> _Directions for this task_: Please repeat every record below exactly as written, but leave out the pictures.

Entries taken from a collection
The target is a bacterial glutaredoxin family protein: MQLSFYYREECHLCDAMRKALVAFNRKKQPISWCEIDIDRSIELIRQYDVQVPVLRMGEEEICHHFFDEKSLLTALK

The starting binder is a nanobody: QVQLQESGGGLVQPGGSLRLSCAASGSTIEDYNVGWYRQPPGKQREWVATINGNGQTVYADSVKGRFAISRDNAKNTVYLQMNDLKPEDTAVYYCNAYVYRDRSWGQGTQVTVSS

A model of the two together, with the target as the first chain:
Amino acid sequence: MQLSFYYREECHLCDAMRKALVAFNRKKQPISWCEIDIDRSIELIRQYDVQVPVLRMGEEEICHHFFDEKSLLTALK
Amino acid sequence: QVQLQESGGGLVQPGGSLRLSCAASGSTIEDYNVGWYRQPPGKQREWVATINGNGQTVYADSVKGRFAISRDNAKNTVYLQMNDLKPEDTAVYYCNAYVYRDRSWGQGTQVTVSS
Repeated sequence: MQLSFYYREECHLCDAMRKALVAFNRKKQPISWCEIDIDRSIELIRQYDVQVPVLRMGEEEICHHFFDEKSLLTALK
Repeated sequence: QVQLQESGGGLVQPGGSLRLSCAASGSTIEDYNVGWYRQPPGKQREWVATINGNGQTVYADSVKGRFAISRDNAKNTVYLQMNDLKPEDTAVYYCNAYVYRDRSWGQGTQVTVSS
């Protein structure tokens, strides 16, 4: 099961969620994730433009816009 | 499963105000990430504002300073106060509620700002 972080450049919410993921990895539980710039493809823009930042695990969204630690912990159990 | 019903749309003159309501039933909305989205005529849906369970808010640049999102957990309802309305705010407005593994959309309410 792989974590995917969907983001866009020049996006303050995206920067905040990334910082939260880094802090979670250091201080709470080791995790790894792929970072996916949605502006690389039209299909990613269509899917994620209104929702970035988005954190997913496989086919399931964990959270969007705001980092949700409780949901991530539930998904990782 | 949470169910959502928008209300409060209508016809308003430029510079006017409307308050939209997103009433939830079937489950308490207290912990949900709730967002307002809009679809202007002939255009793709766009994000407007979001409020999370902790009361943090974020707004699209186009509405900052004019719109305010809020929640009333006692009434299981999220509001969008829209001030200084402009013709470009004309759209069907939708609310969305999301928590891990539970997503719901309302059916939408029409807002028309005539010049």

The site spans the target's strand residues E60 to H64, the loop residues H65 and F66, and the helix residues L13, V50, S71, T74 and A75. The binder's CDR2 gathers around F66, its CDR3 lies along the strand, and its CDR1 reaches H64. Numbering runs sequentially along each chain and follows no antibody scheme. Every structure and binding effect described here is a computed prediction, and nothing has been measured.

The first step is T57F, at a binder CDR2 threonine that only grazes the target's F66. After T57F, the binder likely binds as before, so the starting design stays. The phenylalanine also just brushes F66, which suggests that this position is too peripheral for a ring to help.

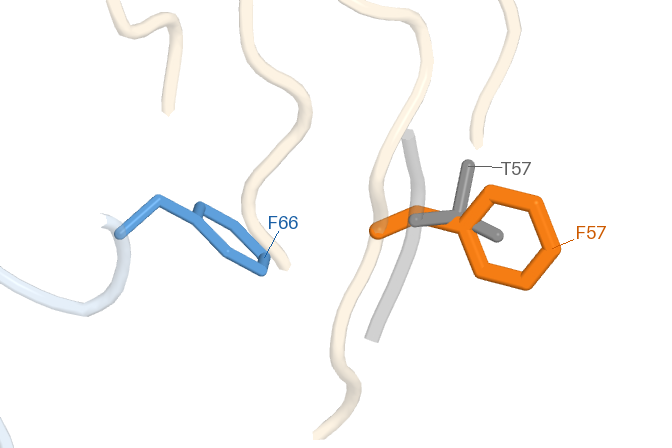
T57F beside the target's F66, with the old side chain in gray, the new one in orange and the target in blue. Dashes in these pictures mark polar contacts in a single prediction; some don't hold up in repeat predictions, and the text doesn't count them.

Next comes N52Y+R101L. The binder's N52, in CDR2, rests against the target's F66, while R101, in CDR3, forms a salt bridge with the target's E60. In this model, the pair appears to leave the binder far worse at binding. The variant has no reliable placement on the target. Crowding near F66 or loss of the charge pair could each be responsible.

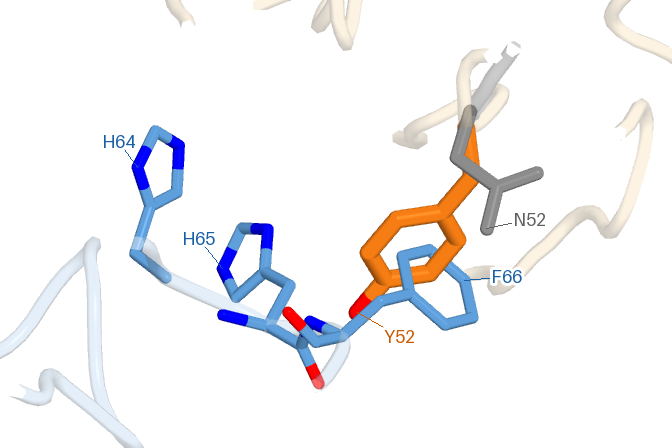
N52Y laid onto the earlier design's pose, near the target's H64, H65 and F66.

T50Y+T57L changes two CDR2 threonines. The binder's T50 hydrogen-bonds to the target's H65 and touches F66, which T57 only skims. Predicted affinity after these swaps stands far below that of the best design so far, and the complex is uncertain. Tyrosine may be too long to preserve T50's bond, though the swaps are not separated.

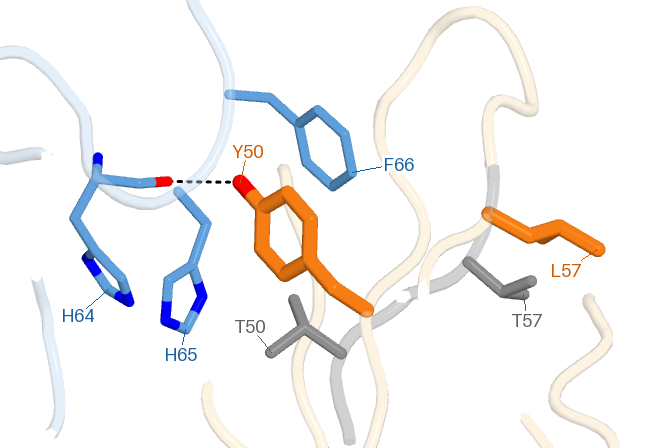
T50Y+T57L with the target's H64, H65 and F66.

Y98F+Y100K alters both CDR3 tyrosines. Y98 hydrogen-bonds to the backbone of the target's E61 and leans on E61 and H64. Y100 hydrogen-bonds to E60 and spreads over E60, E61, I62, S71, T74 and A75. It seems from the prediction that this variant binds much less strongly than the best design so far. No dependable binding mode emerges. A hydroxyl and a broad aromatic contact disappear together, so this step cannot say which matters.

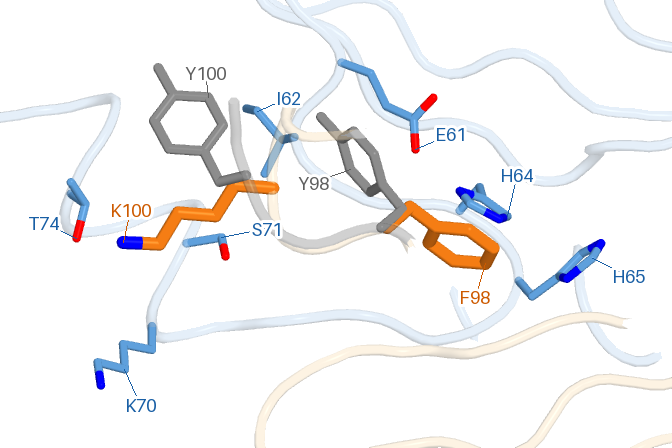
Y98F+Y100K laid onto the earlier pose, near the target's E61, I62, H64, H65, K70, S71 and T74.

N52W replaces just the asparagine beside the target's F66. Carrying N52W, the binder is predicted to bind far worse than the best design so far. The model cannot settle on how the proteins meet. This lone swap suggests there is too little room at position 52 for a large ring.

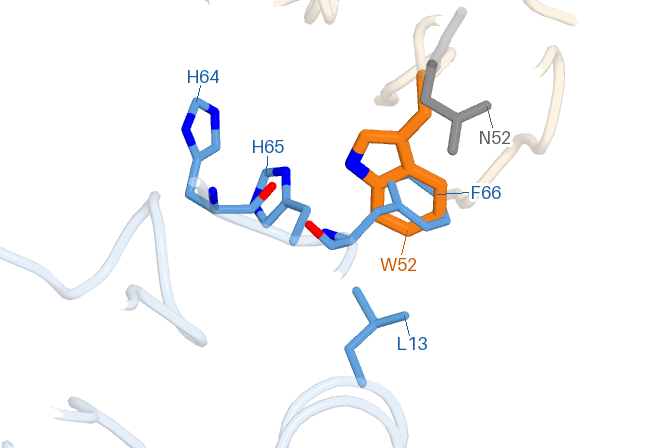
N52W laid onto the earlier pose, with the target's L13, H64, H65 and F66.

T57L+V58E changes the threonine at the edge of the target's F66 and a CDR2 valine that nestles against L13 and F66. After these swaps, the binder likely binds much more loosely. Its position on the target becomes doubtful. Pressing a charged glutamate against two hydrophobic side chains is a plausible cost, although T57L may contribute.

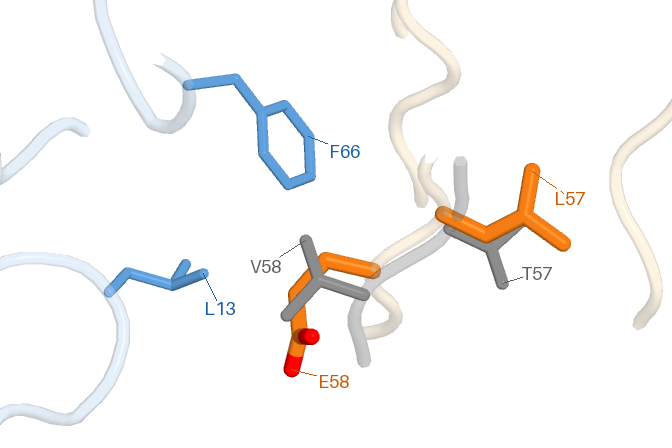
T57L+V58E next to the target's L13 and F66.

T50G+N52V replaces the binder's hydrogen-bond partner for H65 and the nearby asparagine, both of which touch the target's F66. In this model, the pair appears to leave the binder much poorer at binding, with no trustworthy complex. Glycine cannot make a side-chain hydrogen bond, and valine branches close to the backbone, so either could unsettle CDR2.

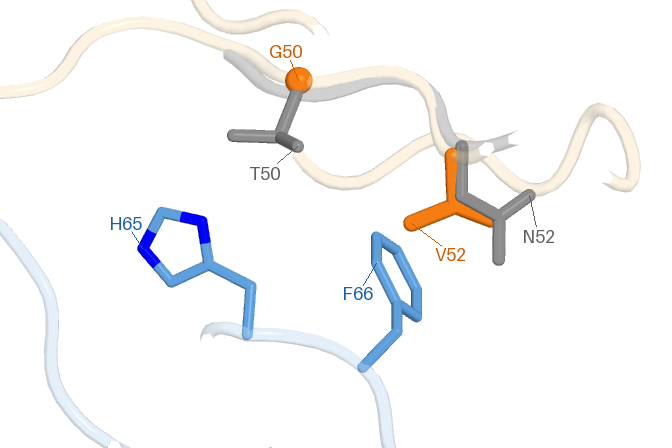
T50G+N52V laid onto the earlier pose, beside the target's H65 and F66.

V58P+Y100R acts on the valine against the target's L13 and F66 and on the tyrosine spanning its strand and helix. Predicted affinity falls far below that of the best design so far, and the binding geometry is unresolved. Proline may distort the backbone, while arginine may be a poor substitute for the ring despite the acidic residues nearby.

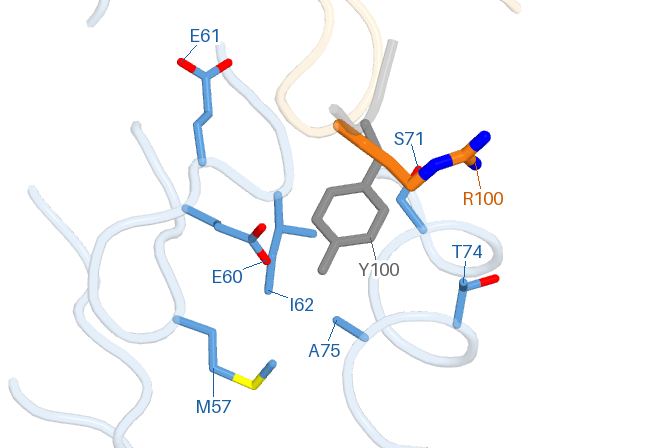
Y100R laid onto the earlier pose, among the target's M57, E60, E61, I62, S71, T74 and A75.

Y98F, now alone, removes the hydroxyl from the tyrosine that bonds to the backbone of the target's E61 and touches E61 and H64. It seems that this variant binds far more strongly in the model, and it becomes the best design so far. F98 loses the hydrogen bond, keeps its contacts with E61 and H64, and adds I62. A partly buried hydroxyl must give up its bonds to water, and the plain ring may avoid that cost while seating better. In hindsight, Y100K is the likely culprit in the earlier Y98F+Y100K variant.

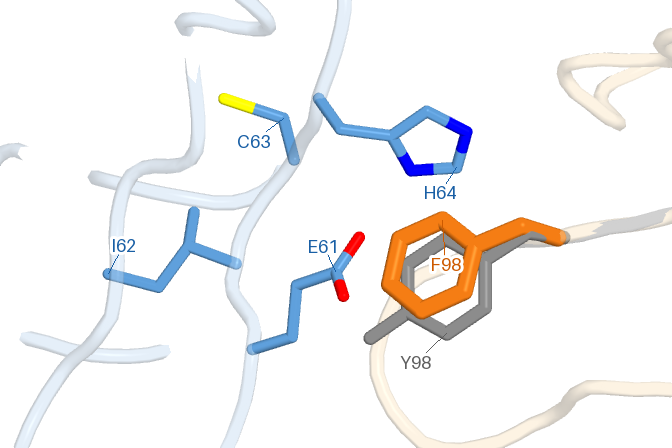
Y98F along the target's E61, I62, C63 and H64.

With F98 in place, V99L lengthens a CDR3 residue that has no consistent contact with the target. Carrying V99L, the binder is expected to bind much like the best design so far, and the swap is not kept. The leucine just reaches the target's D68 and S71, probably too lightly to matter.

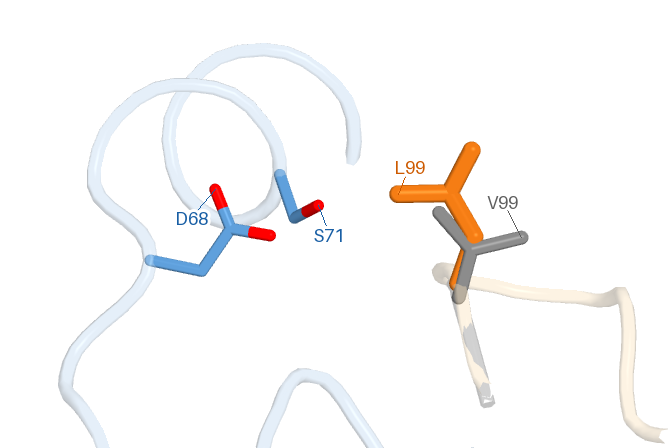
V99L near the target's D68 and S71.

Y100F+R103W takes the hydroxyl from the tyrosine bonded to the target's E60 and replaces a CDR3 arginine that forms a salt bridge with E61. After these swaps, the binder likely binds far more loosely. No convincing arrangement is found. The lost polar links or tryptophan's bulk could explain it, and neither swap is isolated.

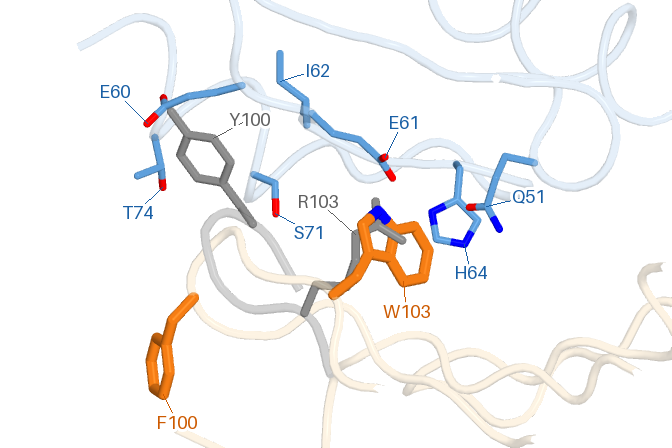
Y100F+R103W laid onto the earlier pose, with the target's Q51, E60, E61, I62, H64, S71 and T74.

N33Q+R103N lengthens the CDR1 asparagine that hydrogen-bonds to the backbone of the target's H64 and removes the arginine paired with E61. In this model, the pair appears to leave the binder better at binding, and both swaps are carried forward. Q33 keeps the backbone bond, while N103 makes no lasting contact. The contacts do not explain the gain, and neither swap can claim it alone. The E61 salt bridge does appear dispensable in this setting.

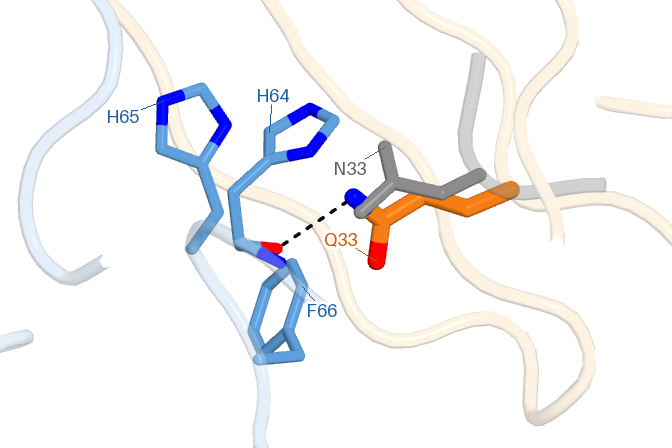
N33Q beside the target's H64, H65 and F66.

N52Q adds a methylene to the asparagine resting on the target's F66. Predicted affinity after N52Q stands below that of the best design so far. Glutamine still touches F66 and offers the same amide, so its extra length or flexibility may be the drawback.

> _Reply to the task_:
The target is a bacterial glutaredoxin family protein: MQLSFYYREECHLCDAMRKALVAFNRKKQPISWCEIDIDRSIELIRQYDVQVPVLRMGEEEICHHFFDEKSLLTALK

The starting binder is a nanobody: QVQLQESGGGLVQPGGSLRLSCAASGSTIEDYNVGWYRQPPGKQREWVATINGNGQTVYADSVKGRFAISRDNAKNTVYLQMNDLKPEDTAVYYCNAYVYRDRSWGQGTQVTVSS

A model of the two together, with the target as the first chain:
Amino acid sequence: MQLSFYYREECHLCDAMRKALVAFNRKKQPISWCEIDIDRSIELIRQYDVQVPVLRMGEEEICHHFFDEKSLLTALK
Amino acid sequence: QVQLQESGGGLVQPGGSLRLSCAASGSTIEDYNVGWYRQPPGKQREWVATINGNGQTVYADSVKGRFAISRDNAKNTVYLQMNDLKPEDTAVYYCNAYVYRDRSWGQGTQVTVSS
Repeated sequence: MQLSFYYREECHLCDAMRKALVAFNRKKQPISWCEIDIDRSIELIRQYDVQVPVLRMGEEEICHHFFDEKSLLTALK
Repeated sequence: QVQLQESGGGLVQPGGSLRLSCAASGSTIEDYNVGWYRQPPGKQREWVATINGNGQTVYADSVKGRFAISRDNAKNTVYLQMNDLKPEDTAVYYCNAYVYRDRSWGQGTQVTVSS
């Protein structure tokens, strides 16, 4: 099961969620994730433009816009 | 499963105000990430504002300073106060509620700002 972080450049919410993921990895539980710039493809823009930042695990969204630690912990159990 | 019903749309003159309501039933909305989205005529849906369970808010640049999102957990309802309305705010407005593994959309309410 792989974590995917969907983001866009020049996006303050995206920067905040990334910082939260880094802090979670250091201080709470080791995790790894792929970072996916949605502006690389039209299909990613269509899917994620209104929702970035988005954190997913496989086919399931964990959270969007705001980092949700409780949901991530539930998904990782 | 949470169910959502928008209300409060209508016809308003430029510079006017409307308050939209997103009433939830079937489950308490207290912990949900709730967002307002809009679809202007002939255009793709766009994000407007979001409020999370902790009361943090974020707004699209186009509405900052004019719109305010809020929640009333006692009434299981999220509001969008829209001030200084402009013709470009004309759209069907939708609310969305999301928590891990539970997503719901309302059916939408029409807002028309005539010049």

The site spans the target's strand residues E60 to H64, the loop residues H65 and F66, and the helix residues L13, V50, S71, T74 and A75. The binder's CDR2 gathers around F66, its CDR3 lies along the strand, and its CDR1 reaches H64. Numbering runs sequentially along each chain and follows no antibody scheme. Every structure and binding effect described here is a computed prediction, and nothing has been measured.

The first step is T57F, at a binder CDR2 threonine that only grazes the target's F66. After T57F, the binder likely binds as before, so the starting design stays. The phenylalanine also just brushes F66, which suggests that this position is too peripheral for a ring to help.

T57F beside the target's F66, with the old side chain in gray, the new one in orange and the target in blue. Dashes in these pictures mark polar contacts in a single prediction; some don't hold up in repeat predictions, and the text doesn't count them.

Next comes N52Y+R101L. The binder's N52, in CDR2, rests against the target's F66, while R101, in CDR3, forms a salt bridge with the target's E60. In this model, the pair appears to leave the binder far worse at binding. The variant has no reliable placement on the target. Crowding near F66 or loss of the charge pair could each be responsible.

N52Y laid onto the earlier design's pose, near the target's H64, H65 and F66.

T50Y+T57L changes two CDR2 threonines. The binder's T50 hydrogen-bonds to the target's H65 and touches F66, which T57 only skims. Predicted affinity after these swaps stands far below that of the best design so far, and the complex is uncertain. Tyrosine may be too long to preserve T50's bond, though the swaps are not separated.

T50Y+T57L with the target's H64, H65 and F66.

Y98F+Y100K alters both CDR3 tyrosines. Y98 hydrogen-bonds to the backbone of the target's E61 and leans on E61 and H64. Y100 hydrogen-bonds to E60 and spreads over E60, E61, I62, S71, T74 and A75. It seems from the prediction that this variant binds much less strongly than the best design so far. No dependable binding mode emerges. A hydroxyl and a broad aromatic contact disappear together, so this step cannot say which matters.

Y98F+Y100K laid onto the earlier pose, near the target's E61, I62, H64, H65, K70, S71 and T74.

N52W replaces just the asparagine beside the target's F66. Carrying N52W, the binder is predicted to bind far worse than the best design so far. The model cannot settle on how the proteins meet. This lone swap suggests there is too little room at position 52 for a large ring.

N52W laid onto the earlier pose, with the target's L13, H64, H65 and F66.

T57L+V58E changes the threonine at the edge of the target's F66 and a CDR2 valine that nestles against L13 and F66. After these swaps, the binder likely binds much more loosely. Its position on the target becomes doubtful. Pressing a charged glutamate against two hydrophobic side chains is a plausible cost, although T57L may contribute.

T57L+V58E next to the target's L13 and F66.

T50G+N52V replaces the binder's hydrogen-bond partner for H65 and the nearby asparagine, both of which touch the target's F66. In this model, the pair appears to leave the binder much poorer at binding, with no trustworthy complex. Glycine cannot make a side-chain hydrogen bond, and valine branches close to the backbone, so either could unsettle CDR2.

T50G+N52V laid onto the earlier pose, beside the target's H65 and F66.

V58P+Y100R acts on the valine against the target's L13 and F66 and on the tyrosine spanning its strand and helix. Predicted affinity falls far below that of the best design so far, and the binding geometry is unresolved. Proline may distort the backbone, while arginine may be a poor substitute for the ring despite the acidic residues nearby.

Y100R laid onto the earlier pose, among the target's M57, E60, E61, I62, S71, T74 and A75.

Y98F, now alone, removes the hydroxyl from the tyrosine that bonds to the backbone of the target's E61 and touches E61 and H64. It seems that this variant binds far more strongly in the model, and it becomes the best design so far. F98 loses the hydrogen bond, keeps its contacts with E61 and H64, and adds I62. A partly buried hydroxyl must give up its bonds to water, and the plain ring may avoid that cost while seating better. In hindsight, Y100K is the likely culprit in the earlier Y98F+Y100K variant.

Y98F along the target's E61, I62, C63 and H64.

With F98 in place, V99L lengthens a CDR3 residue that has no consistent contact with the target. Carrying V99L, the binder is expected to bind much like the best design so far, and the swap is not kept. The leucine just reaches the target's D68 and S71, probably too lightly to matter.

V99L near the target's D68 and S71.

Y100F+R103W takes the hydroxyl from the tyrosine bonded to the target's E60 and replaces a CDR3 arginine that forms a salt bridge with E61. After these swaps, the binder likely binds far more loosely. No convincing arrangement is found. The lost polar links or tryptophan's bulk could explain it, and neither swap is isolated.

Y100F+R103W laid onto the earlier pose, with the target's Q51, E60, E61, I62, H64, S71 and T74.

N33Q+R103N lengthens the CDR1 asparagine that hydrogen-bonds to the backbone of the target's H64 and removes the arginine paired with E61. In this model, the pair appears to leave the binder better at binding, and both swaps are carried forward. Q33 keeps the backbone bond, while N103 makes no lasting contact. The contacts do not explain the gain, and neither swap can claim it alone. The E61 salt bridge does appear dispensable in this setting.

N33Q beside the target's H64, H65 and F66.

N52Q adds a methylene to the asparagine resting on the target's F66. Predicted affinity after N52Q stands below that of the best design so far. Glutamine still touches F66 and offers the same amide, so its extra length or flexibility may be the drawback.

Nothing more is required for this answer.